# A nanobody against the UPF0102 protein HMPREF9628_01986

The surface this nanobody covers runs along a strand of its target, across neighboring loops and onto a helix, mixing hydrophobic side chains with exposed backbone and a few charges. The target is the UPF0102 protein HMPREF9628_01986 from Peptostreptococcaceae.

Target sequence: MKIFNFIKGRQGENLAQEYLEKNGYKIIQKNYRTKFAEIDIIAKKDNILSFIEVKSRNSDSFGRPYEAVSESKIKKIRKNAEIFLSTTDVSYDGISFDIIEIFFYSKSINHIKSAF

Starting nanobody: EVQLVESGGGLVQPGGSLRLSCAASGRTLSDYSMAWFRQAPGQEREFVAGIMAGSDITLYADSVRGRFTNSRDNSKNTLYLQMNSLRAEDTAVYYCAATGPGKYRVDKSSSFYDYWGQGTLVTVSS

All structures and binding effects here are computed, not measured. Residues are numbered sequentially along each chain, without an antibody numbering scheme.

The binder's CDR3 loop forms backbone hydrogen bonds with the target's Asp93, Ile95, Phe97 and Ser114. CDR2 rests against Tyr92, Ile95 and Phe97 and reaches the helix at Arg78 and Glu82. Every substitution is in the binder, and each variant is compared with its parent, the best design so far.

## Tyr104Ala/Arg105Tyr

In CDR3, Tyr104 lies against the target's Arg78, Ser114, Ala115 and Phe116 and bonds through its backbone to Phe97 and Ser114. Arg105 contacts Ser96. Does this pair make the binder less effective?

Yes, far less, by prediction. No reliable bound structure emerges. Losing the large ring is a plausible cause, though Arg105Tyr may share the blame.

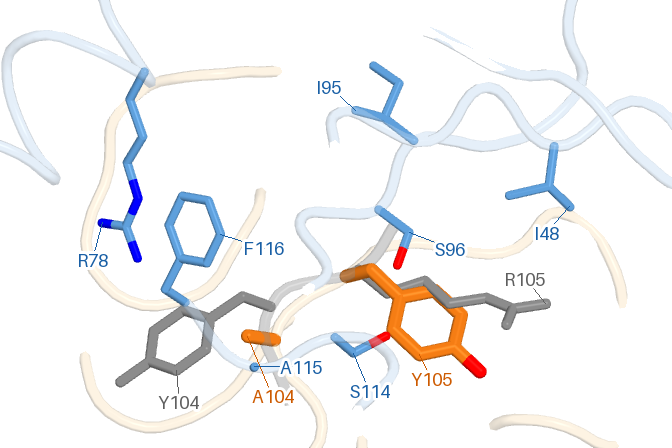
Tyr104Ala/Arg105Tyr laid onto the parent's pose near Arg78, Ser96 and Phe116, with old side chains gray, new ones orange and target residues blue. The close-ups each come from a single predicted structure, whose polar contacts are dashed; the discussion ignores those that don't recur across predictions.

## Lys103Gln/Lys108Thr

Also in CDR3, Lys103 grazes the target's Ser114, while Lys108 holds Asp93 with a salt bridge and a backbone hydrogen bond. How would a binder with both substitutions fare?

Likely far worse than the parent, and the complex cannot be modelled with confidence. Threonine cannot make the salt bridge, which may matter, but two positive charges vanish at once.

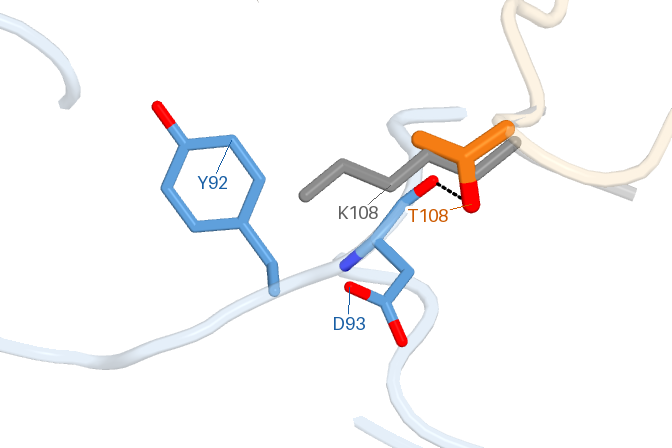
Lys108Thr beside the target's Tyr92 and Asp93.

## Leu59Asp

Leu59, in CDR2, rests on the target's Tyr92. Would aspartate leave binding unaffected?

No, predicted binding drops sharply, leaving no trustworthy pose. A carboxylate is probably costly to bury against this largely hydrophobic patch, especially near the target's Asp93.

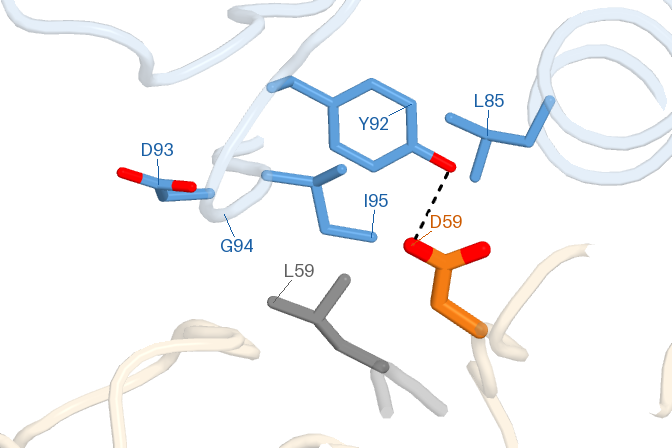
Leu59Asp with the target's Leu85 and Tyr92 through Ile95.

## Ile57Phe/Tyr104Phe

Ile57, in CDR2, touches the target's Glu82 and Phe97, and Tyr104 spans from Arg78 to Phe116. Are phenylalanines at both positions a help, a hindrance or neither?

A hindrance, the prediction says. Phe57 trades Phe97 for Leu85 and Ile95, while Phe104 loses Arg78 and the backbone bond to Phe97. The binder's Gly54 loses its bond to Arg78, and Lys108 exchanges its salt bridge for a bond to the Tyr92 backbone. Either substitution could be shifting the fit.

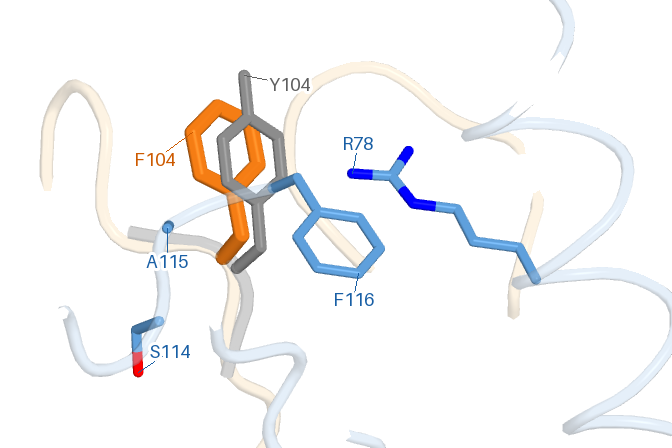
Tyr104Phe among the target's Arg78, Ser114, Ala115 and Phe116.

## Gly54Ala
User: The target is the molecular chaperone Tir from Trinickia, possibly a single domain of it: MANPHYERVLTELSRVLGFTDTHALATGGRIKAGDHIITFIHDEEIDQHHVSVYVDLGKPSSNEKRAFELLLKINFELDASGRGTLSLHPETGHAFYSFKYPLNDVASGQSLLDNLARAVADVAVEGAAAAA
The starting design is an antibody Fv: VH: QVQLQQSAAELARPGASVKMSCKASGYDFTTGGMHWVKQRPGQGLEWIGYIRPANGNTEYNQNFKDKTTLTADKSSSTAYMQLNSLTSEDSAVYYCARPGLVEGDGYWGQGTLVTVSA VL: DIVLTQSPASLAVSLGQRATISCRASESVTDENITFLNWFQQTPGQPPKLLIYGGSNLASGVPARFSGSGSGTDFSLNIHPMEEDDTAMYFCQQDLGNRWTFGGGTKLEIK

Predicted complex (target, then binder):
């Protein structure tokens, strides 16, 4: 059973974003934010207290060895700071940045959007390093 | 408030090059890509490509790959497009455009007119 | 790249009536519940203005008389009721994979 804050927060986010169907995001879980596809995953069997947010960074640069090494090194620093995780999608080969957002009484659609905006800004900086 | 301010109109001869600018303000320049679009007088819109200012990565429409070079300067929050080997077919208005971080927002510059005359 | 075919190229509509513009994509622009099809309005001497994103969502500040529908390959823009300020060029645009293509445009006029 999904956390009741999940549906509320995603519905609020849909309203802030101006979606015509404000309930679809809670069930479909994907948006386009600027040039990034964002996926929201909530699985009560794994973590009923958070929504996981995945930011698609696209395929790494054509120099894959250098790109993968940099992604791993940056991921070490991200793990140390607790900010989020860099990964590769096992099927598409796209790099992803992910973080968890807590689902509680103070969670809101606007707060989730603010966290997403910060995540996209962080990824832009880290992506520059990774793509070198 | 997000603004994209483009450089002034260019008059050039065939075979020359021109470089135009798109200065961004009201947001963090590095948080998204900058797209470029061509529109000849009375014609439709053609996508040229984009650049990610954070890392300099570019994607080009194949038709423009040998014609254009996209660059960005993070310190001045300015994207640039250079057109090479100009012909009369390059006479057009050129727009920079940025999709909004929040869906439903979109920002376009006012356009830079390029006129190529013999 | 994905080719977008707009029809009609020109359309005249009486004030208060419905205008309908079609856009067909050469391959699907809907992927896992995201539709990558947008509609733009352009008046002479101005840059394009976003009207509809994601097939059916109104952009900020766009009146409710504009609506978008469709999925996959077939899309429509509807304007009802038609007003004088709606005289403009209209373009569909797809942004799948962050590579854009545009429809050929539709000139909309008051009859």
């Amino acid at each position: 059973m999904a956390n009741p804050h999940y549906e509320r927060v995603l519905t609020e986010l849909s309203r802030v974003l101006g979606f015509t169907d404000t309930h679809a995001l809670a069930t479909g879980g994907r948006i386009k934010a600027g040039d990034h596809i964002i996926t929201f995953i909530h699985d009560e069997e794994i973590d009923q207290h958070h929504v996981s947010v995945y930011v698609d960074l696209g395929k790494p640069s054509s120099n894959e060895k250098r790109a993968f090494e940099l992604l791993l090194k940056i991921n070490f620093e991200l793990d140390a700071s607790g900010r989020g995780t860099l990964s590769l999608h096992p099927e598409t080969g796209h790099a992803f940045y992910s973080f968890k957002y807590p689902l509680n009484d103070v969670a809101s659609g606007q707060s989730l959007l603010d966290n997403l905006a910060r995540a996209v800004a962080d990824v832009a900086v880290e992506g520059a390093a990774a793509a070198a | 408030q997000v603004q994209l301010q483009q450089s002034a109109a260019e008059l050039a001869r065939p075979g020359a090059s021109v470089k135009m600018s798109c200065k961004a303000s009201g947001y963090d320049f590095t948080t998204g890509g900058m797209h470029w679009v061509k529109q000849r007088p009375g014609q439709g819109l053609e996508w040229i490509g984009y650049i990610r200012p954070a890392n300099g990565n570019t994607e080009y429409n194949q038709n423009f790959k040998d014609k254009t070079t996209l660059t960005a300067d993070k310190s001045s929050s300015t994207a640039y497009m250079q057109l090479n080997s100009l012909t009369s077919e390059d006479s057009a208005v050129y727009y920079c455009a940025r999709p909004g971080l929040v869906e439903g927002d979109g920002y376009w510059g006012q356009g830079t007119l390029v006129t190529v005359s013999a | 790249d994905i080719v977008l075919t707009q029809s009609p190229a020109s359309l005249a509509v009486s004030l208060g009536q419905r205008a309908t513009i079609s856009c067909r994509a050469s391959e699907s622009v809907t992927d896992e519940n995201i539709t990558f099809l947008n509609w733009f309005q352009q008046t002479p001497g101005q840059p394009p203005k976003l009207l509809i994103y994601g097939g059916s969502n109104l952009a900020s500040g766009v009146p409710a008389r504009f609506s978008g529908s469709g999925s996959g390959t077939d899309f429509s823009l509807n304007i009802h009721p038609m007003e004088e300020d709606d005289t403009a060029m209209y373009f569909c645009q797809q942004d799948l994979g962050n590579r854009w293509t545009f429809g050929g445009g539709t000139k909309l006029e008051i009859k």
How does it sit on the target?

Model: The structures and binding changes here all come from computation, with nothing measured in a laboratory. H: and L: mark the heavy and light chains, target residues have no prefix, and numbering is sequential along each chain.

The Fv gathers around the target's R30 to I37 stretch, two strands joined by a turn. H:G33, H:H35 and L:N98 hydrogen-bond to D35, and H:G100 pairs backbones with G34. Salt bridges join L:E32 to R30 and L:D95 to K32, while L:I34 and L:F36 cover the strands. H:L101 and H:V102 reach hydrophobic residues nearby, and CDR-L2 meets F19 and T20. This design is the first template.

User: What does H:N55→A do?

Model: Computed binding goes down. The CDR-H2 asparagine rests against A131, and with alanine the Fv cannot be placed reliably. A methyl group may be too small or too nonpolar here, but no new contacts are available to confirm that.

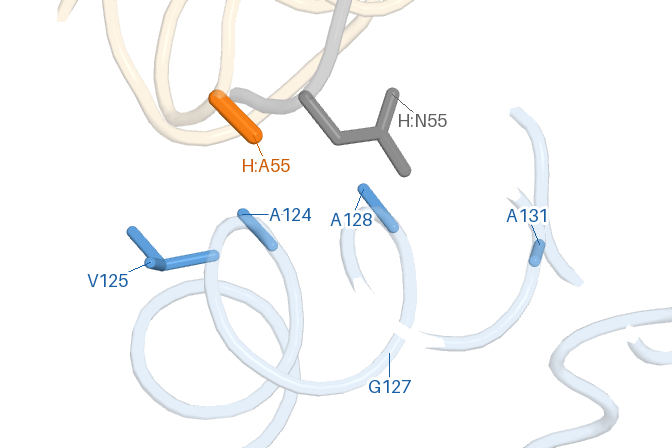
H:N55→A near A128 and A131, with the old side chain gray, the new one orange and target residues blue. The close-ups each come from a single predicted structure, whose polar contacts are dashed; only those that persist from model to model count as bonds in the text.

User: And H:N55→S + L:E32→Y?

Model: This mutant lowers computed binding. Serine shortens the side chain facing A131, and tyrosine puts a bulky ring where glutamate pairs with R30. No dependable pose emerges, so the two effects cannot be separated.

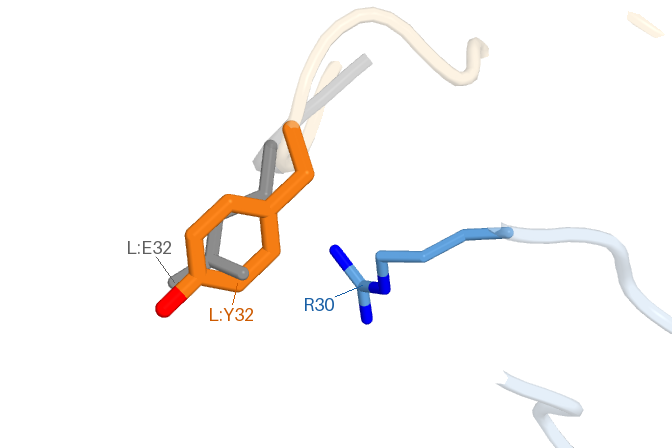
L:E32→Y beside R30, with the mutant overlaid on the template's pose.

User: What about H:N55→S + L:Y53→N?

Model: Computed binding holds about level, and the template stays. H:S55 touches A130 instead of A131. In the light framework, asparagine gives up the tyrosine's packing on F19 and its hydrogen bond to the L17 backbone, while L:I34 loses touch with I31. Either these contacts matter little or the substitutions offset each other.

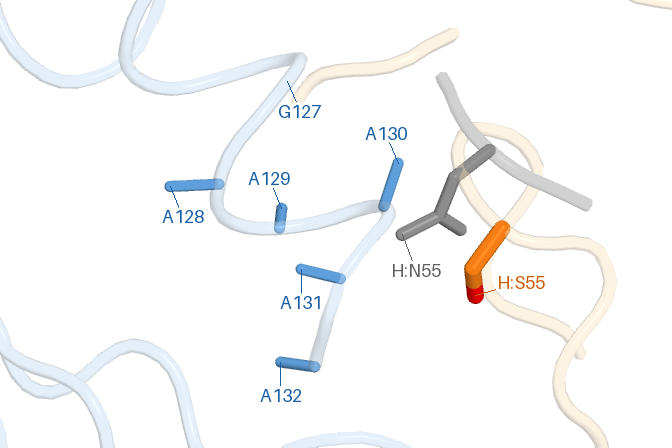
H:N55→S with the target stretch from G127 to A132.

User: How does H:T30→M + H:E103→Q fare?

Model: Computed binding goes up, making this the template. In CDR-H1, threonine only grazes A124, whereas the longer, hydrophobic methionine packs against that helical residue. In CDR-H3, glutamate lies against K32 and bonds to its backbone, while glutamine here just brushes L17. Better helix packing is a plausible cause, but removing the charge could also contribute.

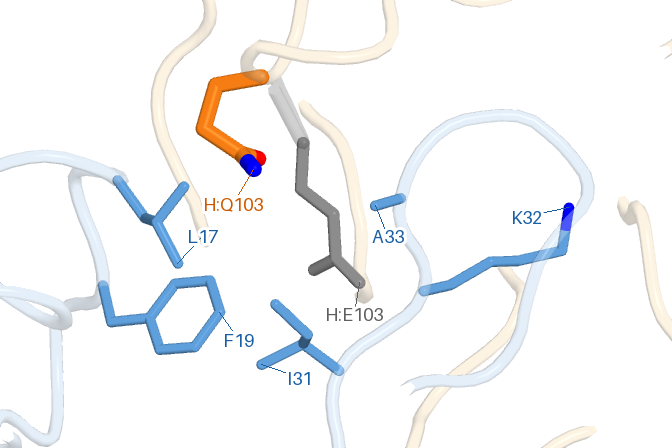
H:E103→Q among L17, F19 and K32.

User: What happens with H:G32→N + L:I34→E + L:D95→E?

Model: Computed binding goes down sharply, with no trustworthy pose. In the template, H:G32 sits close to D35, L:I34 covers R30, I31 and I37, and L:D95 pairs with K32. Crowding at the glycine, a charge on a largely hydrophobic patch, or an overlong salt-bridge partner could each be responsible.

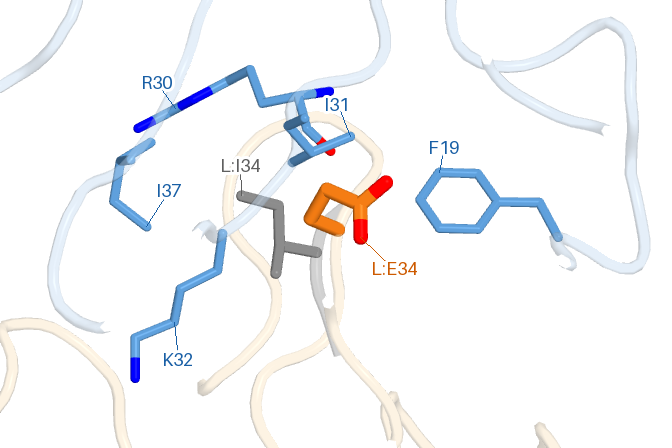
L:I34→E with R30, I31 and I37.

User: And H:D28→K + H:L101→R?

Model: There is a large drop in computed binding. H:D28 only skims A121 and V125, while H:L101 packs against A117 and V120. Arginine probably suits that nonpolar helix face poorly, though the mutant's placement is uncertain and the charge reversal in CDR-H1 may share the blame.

==================================================

*What you have to do*. Lines from the entries that contain the string "matter" are what must be copied.

*Response*.
Likely far worse than the parent, and the complex cannot be modelled with confidence. Threonine cannot make the salt bridge, which may matter, but two positive charges vanish at once.
Model: Computed binding holds about level, and the template stays. H:S55 touches A130 instead of A131. In the light framework, asparagine gives up the tyrosine's packing on F19 and its hydrogen bond to the L17 backbone, while L:I34 loses touch with I31. Either these contacts matter little or the substitutions offset each other.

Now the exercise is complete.